* **PROBLEM STATEMENT**: Would you write out the entries below, every one of them, exactly?

* **INFORMATION GIVEN**:
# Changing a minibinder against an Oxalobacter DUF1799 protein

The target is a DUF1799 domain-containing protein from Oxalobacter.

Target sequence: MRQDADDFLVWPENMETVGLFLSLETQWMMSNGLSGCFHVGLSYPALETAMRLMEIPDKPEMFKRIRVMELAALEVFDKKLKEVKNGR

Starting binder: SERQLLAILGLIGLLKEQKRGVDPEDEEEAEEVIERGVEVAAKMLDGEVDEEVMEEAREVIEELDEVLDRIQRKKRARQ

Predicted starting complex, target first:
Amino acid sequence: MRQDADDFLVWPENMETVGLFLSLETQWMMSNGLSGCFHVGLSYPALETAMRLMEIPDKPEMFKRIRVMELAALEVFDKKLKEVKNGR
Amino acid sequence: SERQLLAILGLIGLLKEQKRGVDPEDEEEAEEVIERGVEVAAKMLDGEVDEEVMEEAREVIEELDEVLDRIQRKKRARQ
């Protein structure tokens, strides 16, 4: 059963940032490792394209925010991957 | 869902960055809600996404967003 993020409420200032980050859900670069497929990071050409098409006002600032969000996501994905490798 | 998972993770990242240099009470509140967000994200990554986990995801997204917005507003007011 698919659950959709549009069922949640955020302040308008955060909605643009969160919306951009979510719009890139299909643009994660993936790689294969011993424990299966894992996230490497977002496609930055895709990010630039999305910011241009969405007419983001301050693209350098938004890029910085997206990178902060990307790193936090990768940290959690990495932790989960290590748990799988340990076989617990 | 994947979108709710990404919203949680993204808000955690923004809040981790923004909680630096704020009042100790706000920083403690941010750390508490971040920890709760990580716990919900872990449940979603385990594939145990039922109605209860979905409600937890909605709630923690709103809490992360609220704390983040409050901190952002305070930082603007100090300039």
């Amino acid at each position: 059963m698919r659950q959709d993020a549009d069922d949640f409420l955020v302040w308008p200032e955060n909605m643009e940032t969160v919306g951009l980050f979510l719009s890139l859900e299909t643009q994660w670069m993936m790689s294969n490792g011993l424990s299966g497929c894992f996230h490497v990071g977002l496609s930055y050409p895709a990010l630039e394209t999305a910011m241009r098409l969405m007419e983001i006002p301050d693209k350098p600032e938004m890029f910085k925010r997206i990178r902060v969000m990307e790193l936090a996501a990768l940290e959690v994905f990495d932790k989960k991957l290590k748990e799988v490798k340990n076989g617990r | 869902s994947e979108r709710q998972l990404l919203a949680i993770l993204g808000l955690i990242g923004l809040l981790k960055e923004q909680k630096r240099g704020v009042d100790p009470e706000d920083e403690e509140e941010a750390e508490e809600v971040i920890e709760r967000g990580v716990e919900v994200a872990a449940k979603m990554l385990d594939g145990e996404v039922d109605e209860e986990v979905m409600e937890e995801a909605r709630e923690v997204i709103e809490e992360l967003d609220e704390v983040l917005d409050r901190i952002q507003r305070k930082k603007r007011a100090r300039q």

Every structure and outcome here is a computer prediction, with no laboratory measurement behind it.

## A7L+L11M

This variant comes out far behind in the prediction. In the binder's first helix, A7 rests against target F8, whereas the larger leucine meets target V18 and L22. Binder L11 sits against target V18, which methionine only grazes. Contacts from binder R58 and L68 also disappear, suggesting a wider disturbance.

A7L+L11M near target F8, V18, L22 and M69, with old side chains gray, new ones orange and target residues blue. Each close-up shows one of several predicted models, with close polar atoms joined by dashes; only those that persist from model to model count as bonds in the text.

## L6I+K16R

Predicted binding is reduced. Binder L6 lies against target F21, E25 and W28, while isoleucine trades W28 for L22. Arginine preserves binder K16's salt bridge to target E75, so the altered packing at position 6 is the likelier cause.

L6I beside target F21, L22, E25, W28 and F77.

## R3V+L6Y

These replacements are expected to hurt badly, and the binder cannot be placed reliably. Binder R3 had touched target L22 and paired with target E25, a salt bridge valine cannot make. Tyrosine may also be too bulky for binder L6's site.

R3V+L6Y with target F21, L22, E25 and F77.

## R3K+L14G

* **WORKED SOLUTION**:
# Changing a minibinder against an Oxalobacter DUF1799 protein

The target is a DUF1799 domain-containing protein from Oxalobacter.

Target sequence: MRQDADDFLVWPENMETVGLFLSLETQWMMSNGLSGCFHVGLSYPALETAMRLMEIPDKPEMFKRIRVMELAALEVFDKKLKEVKNGR

Starting binder: SERQLLAILGLIGLLKEQKRGVDPEDEEEAEEVIERGVEVAAKMLDGEVDEEVMEEAREVIEELDEVLDRIQRKKRARQ

Predicted starting complex, target first:
Amino acid sequence: MRQDADDFLVWPENMETVGLFLSLETQWMMSNGLSGCFHVGLSYPALETAMRLMEIPDKPEMFKRIRVMELAALEVFDKKLKEVKNGR
Amino acid sequence: SERQLLAILGLIGLLKEQKRGVDPEDEEEAEEVIERGVEVAAKMLDGEVDEEVMEEAREVIEELDEVLDRIQRKKRARQ
């Protein structure tokens, strides 16, 4: 059963940032490792394209925010991957 | 869902960055809600996404967003 993020409420200032980050859900670069497929990071050409098409006002600032969000996501994905490798 | 998972993770990242240099009470509140967000994200990554986990995801997204917005507003007011 698919659950959709549009069922949640955020302040308008955060909605643009969160919306951009979510719009890139299909643009994660993936790689294969011993424990299966894992996230490497977002496609930055895709990010630039999305910011241009969405007419983001301050693209350098938004890029910085997206990178902060990307790193936090990768940290959690990495932790989960290590748990799988340990076989617990 | 994947979108709710990404919203949680993204808000955690923004809040981790923004909680630096704020009042100790706000920083403690941010750390508490971040920890709760990580716990919900872990449940979603385990594939145990039922109605209860979905409600937890909605709630923690709103809490992360609220704390983040409050901190952002305070930082603007100090300039």
């Amino acid at each position: 059963m698919r659950q959709d993020a549009d069922d949640f409420l955020v302040w308008p200032e955060n909605m643009e940032t969160v919306g951009l980050f979510l719009s890139l859900e299909t643009q994660w670069m993936m790689s294969n490792g011993l424990s299966g497929c894992f996230h490497v990071g977002l496609s930055y050409p895709a990010l630039e394209t999305a910011m241009r098409l969405m007419e983001i006002p301050d693209k350098p600032e938004m890029f910085k925010r997206i990178r902060v969000m990307e790193l936090a996501a990768l940290e959690v994905f990495d932790k989960k991957l290590k748990e799988v490798k340990n076989g617990r | 869902s994947e979108r709710q998972l990404l919203a949680i993770l993204g808000l955690i990242g923004l809040l981790k960055e923004q909680k630096r240099g704020v009042d100790p009470e706000d920083e403690e509140e941010a750390e508490e809600v971040i920890e709760r967000g990580v716990e919900v994200a872990a449940k979603m990554l385990d594939g145990e996404v039922d109605e209860e986990v979905m409600e937890e995801a909605r709630e923690v997204i709103e809490e992360l967003d609220e704390v983040l917005d409050r901190i952002q507003r305070k930082k603007r007011a100090r300039q």

Every structure and outcome here is a computer prediction, with no laboratory measurement behind it.

## A7L+L11M

This variant comes out far behind in the prediction. In the binder's first helix, A7 rests against target F8, whereas the larger leucine meets target V18 and L22. Binder L11 sits against target V18, which methionine only grazes. Contacts from binder R58 and L68 also disappear, suggesting a wider disturbance.

A7L+L11M near target F8, V18, L22 and M69, with old side chains gray, new ones orange and target residues blue. Each close-up shows one of several predicted models, with close polar atoms joined by dashes; only those that persist from model to model count as bonds in the text.

## L6I+K16R

Predicted binding is reduced. Binder L6 lies against target F21, E25 and W28, while isoleucine trades W28 for L22. Arginine preserves binder K16's salt bridge to target E75, so the altered packing at position 6 is the likelier cause.

L6I beside target F21, L22, E25, W28 and F77.

## R3V+L6Y

These replacements are expected to hurt badly, and the binder cannot be placed reliably. Binder R3 had touched target L22 and paired with target E25, a salt bridge valine cannot make. Tyrosine may also be too bulky for binder L6's site.

R3V+L6Y with target F21, L22, E25 and F77.

## R3K+L14G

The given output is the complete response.